Mason points out that the Gilgamesh epic offers dozens of questions for contemporary audiences to consider. While the plot eventually centers on Gilgamesh’s quest to defeat death – a major concern of the cultures that produced the story – the narrative is equally concerned with how we should greet life, and how the risks we’re willing and unwilling to take come to define our existences. It’s therefore fitting that our story opens in a setting designed principally around the idea of thwarting risk. Gilgamesh rules the walled city of Uruk, a massive complex he erected in ancient Babylon(ia). Uruk’s walls keep invaders at bay, but they also serve as containment for Gilgamesh’s citizenry.
The city, impressively constructed though it may be, is presented as a place of isolation and interruption. Gilgamesh lives far from the natural world, hidden within the walls that symbolize his damaged condition. He builds said walls with feverish intensity, driving his citizens to the breaking point and earning their resentment in his zeal to build something that cannot be shaken or destroyed…only to lose interest in his walls, allowing them to fall into disrepair through his neglect.
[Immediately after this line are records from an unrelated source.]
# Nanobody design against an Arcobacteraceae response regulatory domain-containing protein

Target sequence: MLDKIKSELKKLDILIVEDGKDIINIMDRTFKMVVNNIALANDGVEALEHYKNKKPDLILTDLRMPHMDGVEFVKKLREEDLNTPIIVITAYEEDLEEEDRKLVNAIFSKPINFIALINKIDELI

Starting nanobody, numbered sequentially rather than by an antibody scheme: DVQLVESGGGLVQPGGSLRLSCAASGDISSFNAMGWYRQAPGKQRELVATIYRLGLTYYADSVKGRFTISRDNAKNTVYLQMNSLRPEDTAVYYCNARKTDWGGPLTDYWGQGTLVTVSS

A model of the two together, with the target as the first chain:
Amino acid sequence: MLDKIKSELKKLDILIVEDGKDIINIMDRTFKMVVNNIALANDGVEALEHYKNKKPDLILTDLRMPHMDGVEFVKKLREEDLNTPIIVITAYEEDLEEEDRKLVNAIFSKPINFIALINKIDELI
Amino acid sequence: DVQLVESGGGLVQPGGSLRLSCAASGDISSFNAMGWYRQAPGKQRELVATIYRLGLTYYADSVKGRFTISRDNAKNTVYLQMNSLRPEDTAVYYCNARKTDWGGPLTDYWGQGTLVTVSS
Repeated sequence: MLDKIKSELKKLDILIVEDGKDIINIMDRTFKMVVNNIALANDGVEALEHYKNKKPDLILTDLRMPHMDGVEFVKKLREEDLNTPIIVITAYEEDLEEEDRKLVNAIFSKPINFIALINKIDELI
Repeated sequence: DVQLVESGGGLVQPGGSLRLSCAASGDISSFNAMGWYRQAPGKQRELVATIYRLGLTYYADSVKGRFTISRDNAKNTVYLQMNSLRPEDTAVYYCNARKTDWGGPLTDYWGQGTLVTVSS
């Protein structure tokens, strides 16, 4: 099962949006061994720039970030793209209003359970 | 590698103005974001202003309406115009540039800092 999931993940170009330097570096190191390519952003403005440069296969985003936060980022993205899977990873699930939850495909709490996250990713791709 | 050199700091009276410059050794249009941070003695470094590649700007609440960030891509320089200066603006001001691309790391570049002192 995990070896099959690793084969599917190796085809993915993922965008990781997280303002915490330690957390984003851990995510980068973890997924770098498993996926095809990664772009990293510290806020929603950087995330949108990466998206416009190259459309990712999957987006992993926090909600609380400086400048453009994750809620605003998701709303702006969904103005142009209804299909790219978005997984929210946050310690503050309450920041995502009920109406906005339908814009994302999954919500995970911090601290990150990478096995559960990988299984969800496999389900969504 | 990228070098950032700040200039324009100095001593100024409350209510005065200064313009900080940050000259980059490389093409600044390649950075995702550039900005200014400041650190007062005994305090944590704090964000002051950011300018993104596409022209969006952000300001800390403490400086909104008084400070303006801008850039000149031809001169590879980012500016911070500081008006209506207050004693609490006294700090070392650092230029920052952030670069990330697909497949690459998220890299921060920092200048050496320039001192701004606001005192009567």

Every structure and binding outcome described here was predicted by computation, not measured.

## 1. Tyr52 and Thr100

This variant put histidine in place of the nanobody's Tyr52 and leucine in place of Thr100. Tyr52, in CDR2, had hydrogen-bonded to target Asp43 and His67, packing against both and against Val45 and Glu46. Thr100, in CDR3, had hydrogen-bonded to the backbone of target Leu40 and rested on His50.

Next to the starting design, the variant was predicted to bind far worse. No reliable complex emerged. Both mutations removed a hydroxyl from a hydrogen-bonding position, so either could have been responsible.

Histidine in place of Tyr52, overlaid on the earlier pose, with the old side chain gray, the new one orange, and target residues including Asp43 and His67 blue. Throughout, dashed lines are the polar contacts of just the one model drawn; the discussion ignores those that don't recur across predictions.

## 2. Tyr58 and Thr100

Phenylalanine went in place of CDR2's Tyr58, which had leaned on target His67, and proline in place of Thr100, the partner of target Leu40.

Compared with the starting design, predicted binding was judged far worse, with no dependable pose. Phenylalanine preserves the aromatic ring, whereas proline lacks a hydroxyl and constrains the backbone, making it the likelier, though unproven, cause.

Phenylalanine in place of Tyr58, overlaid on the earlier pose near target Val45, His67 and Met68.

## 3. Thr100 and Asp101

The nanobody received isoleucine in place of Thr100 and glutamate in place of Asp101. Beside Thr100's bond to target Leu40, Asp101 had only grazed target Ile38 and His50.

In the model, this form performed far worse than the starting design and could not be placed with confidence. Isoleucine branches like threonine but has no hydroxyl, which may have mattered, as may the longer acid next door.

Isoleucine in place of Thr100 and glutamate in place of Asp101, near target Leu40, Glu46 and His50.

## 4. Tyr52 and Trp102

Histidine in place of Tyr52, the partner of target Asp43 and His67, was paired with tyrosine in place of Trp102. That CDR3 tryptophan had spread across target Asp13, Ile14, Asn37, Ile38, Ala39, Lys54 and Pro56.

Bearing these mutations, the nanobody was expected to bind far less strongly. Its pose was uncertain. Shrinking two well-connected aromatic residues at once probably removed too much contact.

It’s here that we recognize the pattern in Gilgamesh’s seemingly random, capricious actions. Everything he does is shallow, because life – for him – seems to hold no meaning. He rules over a shallow, arbitrary world, and gets caught up in its ways. Building up walls, charging off into battle in order to feel alive, even forcing himself upon his citizens – none of these actions have any sort of meaning, purpose, or permanence for him. Gilgamesh’s ruling style ends up reminding us of a thrashing, dying beast – deeply unstable, violent, unpredictable. And the city’s decay comes to symbolize both the lack of vitality at its king’s core and the separation between the king and his people.
Beyond the Walled City lie the Steppe and the Forest – two natural and largely untamed realms. Gilgamesh is of the City, Enkidu of the Steppe, and Humbaba of the Forest. Notice that life lies outside the City, not just in the form of the Steppe and Forest, but in the Tigris and Euphrates Rivers that gush alongside it, bordering it with symbols of fertility and life. Things are connected outside of Uruk – men frolic with animals, gods protect the forest, and even those who live across the Waters of Death have found marriage and love.
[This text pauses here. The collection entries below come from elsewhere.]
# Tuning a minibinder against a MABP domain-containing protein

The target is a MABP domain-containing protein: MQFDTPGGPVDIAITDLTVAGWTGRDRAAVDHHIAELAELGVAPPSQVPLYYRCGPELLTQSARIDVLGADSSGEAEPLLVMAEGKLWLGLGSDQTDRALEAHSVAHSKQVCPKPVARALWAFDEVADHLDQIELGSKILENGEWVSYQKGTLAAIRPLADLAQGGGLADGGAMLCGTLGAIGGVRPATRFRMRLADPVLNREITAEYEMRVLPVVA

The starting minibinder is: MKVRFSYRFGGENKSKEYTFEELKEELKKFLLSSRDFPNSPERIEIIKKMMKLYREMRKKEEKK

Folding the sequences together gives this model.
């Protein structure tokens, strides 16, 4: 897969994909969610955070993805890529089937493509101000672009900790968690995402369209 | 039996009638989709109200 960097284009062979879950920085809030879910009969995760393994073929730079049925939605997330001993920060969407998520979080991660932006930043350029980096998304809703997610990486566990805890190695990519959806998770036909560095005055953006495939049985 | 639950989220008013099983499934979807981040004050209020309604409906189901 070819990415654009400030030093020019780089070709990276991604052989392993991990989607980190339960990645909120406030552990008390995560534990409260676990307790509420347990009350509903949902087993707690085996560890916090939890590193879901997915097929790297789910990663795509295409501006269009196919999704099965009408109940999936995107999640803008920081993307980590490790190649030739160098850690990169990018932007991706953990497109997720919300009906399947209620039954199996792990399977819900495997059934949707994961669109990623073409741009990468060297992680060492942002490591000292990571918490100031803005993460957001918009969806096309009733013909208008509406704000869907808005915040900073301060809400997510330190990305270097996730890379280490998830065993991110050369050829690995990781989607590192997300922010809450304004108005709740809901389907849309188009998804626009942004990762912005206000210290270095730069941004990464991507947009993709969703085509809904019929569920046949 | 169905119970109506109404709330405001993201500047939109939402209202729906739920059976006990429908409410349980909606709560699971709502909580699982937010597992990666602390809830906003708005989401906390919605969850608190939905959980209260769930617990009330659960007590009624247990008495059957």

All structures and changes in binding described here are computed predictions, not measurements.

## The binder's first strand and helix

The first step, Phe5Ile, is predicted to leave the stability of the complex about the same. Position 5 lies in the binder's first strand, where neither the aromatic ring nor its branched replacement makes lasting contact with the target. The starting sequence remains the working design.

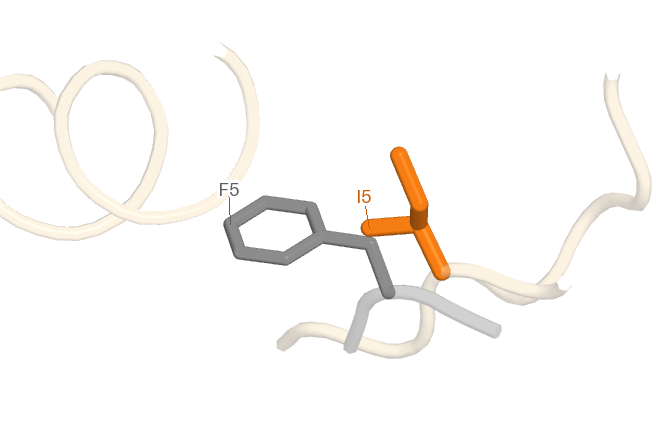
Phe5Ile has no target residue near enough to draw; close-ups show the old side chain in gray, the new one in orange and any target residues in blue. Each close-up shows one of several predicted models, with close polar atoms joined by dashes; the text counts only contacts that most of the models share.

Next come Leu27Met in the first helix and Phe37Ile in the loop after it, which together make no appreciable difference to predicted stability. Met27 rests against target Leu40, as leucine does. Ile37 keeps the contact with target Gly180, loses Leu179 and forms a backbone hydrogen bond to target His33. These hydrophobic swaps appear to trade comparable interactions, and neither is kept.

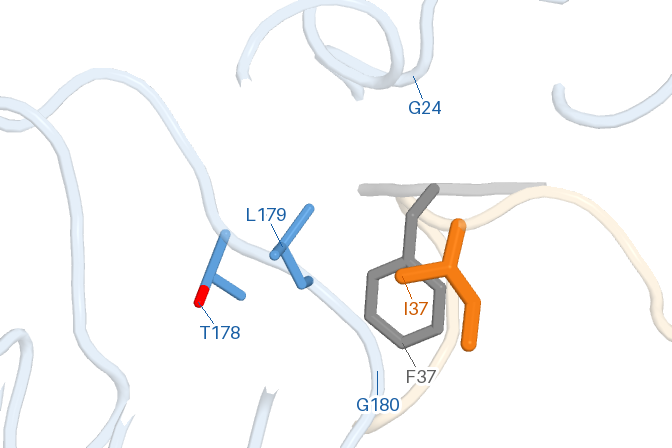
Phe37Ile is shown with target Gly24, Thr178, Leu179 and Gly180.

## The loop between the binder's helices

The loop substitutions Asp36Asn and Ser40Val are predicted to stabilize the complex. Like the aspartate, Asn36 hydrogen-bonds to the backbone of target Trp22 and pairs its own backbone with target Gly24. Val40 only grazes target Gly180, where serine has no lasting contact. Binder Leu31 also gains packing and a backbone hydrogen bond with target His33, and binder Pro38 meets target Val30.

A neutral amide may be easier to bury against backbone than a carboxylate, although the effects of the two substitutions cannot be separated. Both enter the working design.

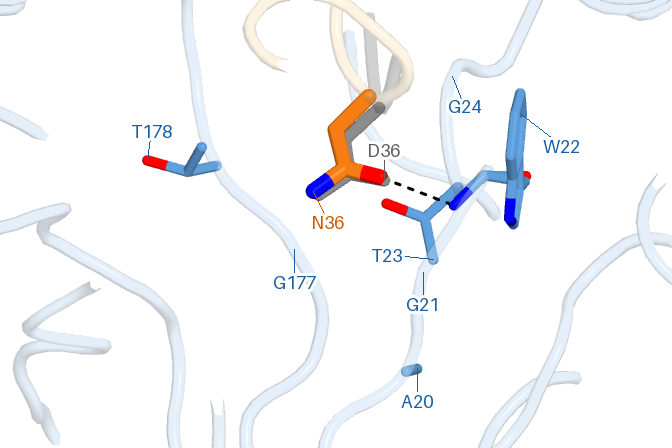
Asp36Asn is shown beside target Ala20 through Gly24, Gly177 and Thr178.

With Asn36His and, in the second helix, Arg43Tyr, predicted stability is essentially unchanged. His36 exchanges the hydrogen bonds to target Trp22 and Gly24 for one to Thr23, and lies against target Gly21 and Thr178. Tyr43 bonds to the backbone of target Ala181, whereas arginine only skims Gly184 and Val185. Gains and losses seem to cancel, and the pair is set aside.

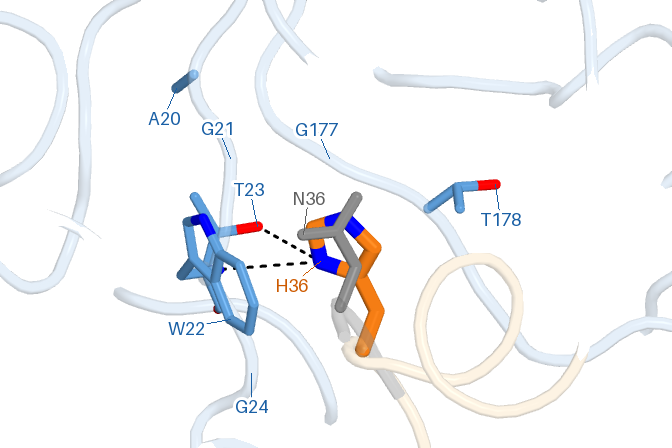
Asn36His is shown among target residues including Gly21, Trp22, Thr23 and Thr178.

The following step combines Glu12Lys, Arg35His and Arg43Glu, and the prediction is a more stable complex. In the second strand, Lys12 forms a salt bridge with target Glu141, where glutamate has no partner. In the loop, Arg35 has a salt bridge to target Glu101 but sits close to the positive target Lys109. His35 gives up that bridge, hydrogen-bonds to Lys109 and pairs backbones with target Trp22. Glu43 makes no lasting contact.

This contrast between the natural world and the City couldn’t be starker, and it highlights one of the book’s important points. There is a danger in building the barriers that surround Uruk, in shutting “invaders” out, in preventing yourself from feeling something for your fellow beings. And while it’s true that the walls we erect can shut out a lot of things, that includes the good with the bad…and I’m not sure we can build walls that can keep out all of the worst aspects of life. Only when Gilgamesh leaves those walls behind does the narrative pick up any sort of momentum, because it’s only once Gilgamesh leaves that he begins living – and acquires something worth losing, something worth valuing (companionship).